Stored items from a collection
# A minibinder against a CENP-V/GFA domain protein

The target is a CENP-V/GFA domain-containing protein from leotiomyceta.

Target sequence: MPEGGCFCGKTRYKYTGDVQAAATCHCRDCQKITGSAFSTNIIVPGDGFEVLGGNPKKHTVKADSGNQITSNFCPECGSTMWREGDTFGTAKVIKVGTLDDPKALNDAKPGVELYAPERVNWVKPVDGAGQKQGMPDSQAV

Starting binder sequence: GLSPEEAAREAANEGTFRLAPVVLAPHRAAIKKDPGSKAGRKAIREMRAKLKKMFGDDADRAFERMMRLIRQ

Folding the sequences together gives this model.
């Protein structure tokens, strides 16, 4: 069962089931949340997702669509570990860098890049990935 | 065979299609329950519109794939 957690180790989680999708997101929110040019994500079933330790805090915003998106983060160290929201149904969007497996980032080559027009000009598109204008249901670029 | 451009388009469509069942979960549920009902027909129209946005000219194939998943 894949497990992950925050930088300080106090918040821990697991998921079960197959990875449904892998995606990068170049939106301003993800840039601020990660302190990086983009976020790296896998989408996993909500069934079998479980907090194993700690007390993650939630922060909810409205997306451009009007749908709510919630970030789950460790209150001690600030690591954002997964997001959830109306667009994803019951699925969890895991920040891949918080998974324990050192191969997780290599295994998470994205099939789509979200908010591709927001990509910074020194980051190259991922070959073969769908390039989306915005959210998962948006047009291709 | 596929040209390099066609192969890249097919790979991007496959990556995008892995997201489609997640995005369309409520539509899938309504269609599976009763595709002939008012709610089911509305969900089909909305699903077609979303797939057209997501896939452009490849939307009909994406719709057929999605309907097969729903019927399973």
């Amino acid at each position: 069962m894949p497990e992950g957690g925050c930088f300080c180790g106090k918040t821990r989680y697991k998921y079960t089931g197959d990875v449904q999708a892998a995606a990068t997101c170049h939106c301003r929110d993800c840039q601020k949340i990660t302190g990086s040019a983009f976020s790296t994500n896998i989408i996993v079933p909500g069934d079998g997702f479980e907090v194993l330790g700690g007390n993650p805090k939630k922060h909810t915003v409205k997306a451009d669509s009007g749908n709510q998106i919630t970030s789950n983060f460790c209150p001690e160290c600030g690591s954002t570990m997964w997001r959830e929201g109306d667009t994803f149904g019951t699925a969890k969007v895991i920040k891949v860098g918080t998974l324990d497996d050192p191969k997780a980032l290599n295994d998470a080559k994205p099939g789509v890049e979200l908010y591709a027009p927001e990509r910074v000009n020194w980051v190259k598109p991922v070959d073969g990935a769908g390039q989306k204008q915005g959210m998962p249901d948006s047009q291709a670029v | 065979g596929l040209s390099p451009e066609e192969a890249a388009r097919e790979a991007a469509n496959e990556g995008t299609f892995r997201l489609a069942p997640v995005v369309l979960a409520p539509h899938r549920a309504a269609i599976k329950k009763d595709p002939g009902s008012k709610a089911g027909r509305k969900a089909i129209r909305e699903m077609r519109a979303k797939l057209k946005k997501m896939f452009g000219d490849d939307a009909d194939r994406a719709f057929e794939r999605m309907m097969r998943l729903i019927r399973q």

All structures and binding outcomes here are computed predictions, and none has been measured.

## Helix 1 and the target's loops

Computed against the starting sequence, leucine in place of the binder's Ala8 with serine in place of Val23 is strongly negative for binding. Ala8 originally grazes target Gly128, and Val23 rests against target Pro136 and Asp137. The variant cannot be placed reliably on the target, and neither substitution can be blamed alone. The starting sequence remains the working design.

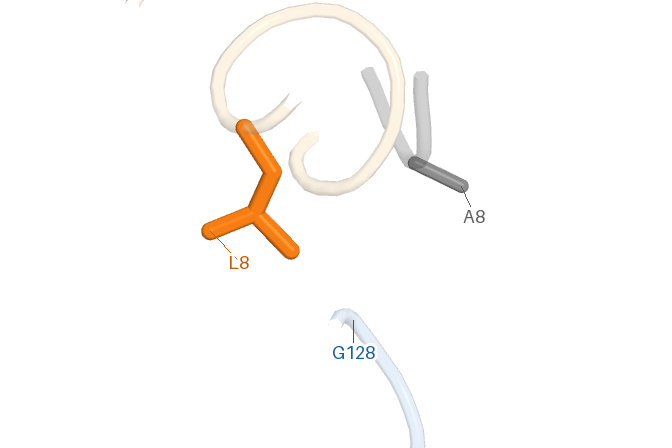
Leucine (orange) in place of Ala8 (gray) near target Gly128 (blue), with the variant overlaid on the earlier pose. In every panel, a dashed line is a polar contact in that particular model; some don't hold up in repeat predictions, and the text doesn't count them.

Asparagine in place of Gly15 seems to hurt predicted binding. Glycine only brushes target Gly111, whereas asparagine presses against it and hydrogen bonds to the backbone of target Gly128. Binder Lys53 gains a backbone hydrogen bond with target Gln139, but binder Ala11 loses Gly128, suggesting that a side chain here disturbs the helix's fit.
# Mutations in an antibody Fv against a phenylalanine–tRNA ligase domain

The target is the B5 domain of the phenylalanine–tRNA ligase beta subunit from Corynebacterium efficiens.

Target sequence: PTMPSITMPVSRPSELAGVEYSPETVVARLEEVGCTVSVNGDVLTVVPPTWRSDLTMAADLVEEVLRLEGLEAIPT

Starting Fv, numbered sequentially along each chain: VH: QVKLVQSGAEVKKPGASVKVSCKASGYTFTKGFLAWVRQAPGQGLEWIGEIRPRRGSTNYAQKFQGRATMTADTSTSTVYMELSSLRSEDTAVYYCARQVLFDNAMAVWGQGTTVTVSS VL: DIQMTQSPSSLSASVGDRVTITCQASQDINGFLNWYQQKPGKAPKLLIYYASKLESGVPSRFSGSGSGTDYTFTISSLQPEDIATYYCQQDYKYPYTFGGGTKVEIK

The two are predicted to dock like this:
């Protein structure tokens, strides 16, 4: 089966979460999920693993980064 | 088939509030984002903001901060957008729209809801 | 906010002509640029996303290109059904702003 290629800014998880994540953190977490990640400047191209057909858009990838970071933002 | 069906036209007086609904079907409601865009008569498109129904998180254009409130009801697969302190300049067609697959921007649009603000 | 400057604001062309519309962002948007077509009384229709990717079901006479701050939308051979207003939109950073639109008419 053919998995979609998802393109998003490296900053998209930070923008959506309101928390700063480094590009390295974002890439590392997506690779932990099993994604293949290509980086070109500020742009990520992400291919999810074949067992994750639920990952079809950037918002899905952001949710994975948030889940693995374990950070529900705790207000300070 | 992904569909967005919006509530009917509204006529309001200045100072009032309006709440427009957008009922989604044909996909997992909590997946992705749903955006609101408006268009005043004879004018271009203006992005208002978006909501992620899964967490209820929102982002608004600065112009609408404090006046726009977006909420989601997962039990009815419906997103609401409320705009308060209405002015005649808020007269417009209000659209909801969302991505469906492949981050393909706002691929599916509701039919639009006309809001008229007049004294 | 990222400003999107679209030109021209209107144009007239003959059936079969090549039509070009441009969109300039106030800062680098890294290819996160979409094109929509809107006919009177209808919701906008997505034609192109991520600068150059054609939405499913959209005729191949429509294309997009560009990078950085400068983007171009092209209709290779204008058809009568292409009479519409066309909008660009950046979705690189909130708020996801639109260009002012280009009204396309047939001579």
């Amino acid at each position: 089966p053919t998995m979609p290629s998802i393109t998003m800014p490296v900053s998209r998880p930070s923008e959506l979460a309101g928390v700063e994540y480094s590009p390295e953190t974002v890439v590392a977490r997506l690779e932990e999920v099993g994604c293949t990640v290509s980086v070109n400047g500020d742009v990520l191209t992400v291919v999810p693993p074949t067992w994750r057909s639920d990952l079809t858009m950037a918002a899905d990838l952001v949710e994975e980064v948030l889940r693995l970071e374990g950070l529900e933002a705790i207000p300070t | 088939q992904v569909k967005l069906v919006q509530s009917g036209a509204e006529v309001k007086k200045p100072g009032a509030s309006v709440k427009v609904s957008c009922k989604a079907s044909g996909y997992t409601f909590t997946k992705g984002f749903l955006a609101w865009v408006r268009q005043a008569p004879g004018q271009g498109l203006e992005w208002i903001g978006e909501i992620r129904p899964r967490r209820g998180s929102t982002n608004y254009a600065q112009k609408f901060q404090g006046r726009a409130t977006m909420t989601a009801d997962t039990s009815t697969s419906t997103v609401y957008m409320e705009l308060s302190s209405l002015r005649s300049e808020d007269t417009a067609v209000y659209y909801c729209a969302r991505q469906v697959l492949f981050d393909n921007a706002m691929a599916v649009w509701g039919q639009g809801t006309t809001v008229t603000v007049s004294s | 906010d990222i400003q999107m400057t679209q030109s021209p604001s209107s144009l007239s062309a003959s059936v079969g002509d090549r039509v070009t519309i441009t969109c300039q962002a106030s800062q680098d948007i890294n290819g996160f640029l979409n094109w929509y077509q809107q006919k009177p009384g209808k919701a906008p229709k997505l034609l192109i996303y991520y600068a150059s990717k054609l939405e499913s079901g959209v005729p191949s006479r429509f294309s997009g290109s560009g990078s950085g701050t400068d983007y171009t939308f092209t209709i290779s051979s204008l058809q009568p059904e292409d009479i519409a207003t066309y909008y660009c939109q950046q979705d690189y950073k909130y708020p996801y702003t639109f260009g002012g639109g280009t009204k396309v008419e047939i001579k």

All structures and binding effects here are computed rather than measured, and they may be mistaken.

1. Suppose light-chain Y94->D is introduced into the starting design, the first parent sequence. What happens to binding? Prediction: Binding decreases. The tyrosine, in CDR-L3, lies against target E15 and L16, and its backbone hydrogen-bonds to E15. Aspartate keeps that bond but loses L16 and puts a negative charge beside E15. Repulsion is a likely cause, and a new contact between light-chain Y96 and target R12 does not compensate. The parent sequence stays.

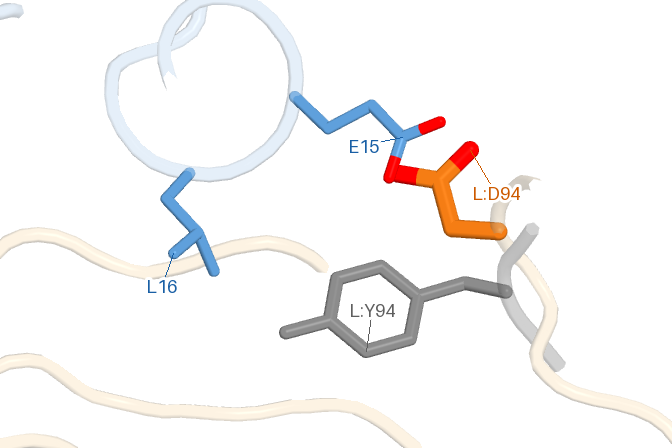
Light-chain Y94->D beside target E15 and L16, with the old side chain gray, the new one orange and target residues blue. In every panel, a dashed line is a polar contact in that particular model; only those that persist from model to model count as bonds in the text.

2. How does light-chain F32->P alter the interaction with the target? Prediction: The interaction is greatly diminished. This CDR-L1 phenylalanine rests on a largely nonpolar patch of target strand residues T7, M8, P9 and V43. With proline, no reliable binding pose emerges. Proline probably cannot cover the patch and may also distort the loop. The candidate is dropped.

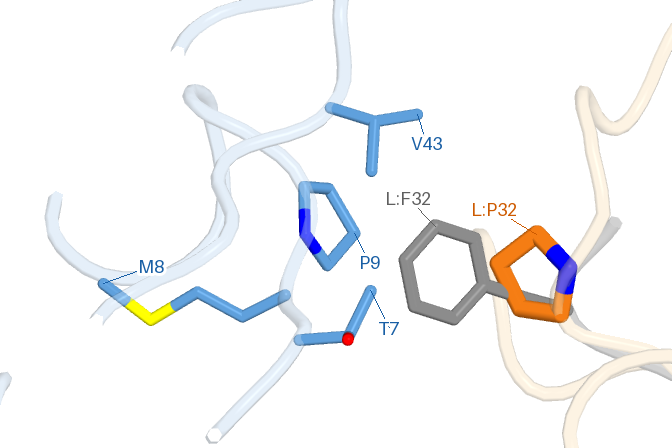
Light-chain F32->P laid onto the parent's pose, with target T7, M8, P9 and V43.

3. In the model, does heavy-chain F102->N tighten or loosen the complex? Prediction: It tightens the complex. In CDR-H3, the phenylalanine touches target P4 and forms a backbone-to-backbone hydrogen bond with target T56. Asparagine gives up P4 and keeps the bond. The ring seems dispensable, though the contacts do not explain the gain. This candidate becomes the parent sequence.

WORK INSTRUCTION:
In the entries above, find the line holding "## Helix 1 and the target's loops" and the line holding "Computed against the", then retype exactly those two lines and every line between them, and nothing else.

TASK OUTPUT:
## Helix 1 and the target's loops

Computed against the starting sequence, leucine in place of the binder's Ala8 with serine in place of Val23 is strongly negative for binding. Ala8 originally grazes target Gly128, and Val23 rests against target Pro136 and Asp137. The variant cannot be placed reliably on the target, and neither substitution can be blamed alone. The starting sequence remains the working design.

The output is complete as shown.